Data provided Start Marker
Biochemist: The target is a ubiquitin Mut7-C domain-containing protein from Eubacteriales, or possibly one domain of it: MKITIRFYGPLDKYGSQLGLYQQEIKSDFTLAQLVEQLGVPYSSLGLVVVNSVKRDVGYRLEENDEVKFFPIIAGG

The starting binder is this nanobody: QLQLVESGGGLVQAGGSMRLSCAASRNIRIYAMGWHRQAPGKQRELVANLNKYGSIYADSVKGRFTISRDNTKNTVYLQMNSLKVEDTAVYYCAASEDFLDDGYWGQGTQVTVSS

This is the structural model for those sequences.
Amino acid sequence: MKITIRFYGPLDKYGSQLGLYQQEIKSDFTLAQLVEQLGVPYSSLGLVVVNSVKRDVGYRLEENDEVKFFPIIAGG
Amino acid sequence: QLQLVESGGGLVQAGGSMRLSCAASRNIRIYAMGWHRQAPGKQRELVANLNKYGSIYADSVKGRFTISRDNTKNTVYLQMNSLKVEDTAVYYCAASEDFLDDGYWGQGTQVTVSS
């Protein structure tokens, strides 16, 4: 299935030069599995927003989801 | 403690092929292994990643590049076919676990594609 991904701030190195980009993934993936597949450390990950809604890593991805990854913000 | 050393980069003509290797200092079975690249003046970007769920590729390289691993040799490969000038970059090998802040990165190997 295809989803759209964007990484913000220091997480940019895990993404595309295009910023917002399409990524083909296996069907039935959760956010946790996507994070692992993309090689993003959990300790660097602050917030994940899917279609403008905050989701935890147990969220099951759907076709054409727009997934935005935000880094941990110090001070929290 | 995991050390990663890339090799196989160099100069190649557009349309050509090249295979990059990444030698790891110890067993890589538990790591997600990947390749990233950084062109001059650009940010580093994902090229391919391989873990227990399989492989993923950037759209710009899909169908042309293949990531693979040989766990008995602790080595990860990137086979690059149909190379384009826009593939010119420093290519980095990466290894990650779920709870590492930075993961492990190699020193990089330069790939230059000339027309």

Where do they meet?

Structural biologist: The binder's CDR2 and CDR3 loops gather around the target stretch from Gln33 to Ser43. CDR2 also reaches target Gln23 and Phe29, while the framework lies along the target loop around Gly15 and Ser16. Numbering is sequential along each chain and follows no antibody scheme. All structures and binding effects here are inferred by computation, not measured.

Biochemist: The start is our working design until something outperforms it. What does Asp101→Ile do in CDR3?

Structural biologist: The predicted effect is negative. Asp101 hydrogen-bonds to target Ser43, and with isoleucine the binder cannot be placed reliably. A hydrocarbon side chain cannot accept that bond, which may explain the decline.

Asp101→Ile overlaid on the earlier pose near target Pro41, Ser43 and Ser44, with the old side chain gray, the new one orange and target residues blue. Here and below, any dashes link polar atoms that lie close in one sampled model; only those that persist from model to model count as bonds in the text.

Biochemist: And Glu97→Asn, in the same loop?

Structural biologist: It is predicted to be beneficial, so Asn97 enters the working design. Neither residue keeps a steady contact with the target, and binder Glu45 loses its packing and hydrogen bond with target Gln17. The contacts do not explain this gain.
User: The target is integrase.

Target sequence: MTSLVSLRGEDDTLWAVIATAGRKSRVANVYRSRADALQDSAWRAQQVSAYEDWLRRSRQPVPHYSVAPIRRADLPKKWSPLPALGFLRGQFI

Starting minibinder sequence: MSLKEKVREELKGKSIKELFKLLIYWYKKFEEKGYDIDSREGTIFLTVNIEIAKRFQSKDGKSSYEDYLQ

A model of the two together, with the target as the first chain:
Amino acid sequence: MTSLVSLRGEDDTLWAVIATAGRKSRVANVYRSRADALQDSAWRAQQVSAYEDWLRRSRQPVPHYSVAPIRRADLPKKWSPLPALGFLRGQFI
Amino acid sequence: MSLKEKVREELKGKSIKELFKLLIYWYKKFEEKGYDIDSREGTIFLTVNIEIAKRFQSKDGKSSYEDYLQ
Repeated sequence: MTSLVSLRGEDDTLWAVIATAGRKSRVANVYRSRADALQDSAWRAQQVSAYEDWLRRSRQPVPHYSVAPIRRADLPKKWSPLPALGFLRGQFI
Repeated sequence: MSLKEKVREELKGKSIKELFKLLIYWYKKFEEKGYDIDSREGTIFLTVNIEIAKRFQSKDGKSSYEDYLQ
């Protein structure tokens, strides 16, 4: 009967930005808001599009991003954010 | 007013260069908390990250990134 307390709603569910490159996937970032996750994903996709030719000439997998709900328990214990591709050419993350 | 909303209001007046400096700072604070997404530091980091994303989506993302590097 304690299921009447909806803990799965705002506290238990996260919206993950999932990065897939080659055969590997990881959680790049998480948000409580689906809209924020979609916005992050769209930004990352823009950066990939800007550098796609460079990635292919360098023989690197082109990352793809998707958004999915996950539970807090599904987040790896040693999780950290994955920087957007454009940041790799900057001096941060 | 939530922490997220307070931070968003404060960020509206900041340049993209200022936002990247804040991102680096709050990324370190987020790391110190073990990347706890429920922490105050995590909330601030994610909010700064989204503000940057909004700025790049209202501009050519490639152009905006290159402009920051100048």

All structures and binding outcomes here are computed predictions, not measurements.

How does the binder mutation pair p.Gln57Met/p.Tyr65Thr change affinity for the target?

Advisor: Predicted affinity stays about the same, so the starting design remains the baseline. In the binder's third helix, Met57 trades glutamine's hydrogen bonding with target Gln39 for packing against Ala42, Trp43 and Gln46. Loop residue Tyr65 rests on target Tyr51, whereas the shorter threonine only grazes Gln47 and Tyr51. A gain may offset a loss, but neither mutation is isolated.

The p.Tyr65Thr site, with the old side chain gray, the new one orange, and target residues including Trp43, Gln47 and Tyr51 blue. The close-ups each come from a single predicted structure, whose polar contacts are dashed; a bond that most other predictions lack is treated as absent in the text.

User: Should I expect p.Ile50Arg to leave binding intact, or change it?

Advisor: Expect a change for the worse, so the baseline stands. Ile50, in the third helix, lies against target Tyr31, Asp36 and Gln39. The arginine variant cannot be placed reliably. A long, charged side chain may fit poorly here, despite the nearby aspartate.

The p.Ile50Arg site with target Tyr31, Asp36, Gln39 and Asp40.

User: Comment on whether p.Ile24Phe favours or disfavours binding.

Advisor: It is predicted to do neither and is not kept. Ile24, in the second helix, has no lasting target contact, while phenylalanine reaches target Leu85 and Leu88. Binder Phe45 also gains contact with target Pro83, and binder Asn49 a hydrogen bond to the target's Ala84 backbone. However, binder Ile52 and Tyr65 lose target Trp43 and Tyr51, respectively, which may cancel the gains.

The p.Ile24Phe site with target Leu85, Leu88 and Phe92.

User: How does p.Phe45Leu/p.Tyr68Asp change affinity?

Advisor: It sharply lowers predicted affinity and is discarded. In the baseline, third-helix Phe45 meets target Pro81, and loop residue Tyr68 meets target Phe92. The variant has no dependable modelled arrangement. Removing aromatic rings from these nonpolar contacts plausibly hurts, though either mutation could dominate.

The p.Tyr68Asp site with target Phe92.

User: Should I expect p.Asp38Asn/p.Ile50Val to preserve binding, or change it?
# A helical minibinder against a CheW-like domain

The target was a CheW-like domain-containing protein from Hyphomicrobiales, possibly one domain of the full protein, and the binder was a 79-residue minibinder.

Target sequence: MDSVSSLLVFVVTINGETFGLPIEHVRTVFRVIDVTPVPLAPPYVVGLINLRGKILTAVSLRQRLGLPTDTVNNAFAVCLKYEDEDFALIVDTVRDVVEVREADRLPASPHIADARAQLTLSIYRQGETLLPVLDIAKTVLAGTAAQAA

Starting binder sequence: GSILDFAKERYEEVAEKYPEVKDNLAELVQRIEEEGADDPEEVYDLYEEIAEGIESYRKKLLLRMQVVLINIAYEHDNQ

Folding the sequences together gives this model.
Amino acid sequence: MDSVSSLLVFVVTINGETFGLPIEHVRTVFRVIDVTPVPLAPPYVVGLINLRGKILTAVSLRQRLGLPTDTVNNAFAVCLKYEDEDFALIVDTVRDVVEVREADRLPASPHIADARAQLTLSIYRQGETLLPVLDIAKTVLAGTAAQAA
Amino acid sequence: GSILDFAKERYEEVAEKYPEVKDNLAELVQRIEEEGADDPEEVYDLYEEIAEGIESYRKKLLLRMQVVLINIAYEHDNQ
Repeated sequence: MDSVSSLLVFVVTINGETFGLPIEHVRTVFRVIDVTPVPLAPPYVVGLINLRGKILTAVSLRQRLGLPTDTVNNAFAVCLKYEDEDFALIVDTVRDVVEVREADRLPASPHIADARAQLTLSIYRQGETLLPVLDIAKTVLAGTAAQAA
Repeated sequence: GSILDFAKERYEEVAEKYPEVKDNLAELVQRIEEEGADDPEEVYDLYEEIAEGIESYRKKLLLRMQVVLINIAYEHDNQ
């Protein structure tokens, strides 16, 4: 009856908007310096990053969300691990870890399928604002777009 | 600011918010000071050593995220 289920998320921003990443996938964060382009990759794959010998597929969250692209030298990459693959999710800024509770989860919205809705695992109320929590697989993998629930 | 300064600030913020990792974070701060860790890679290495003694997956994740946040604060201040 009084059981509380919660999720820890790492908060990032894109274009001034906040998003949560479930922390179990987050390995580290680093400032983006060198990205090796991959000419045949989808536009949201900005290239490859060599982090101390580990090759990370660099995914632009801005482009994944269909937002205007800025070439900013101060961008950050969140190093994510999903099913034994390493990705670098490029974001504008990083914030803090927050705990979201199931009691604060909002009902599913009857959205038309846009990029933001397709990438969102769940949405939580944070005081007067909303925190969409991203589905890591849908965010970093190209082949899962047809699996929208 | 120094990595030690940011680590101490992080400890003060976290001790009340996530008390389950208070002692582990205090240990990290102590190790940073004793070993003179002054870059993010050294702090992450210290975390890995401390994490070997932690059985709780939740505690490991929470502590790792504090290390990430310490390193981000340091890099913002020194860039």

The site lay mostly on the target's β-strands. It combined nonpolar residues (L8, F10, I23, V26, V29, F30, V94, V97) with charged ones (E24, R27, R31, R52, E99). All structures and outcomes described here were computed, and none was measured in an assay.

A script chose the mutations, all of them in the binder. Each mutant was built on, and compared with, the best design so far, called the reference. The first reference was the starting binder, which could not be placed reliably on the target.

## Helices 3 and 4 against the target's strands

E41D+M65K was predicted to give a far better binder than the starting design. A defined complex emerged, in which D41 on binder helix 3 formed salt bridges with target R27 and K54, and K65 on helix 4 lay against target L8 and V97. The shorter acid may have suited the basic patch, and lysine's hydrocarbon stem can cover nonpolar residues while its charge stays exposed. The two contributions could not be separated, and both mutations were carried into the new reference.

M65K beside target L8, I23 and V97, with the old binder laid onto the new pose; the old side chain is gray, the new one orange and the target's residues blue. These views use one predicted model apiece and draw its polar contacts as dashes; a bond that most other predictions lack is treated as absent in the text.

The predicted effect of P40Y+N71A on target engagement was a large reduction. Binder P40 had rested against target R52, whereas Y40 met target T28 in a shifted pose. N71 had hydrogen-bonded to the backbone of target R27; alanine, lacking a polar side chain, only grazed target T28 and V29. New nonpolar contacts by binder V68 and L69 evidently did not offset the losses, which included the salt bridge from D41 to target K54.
Data provided End Marker
● What the exercise asks
Where the string "bonds" appears in a line of the entries above, return that line.

● Written response
Structural biologist: The predicted effect is negative. Asp101 hydrogen-bonds to target Ser43, and with isoleucine the binder cannot be placed reliably. A hydrocarbon side chain cannot accept that bond, which may explain the decline.
Asp101→Ile overlaid on the earlier pose near target Pro41, Ser43 and Ser44, with the old side chain gray, the new one orange and target residues blue. Here and below, any dashes link polar atoms that lie close in one sampled model; only those that persist from model to model count as bonds in the text.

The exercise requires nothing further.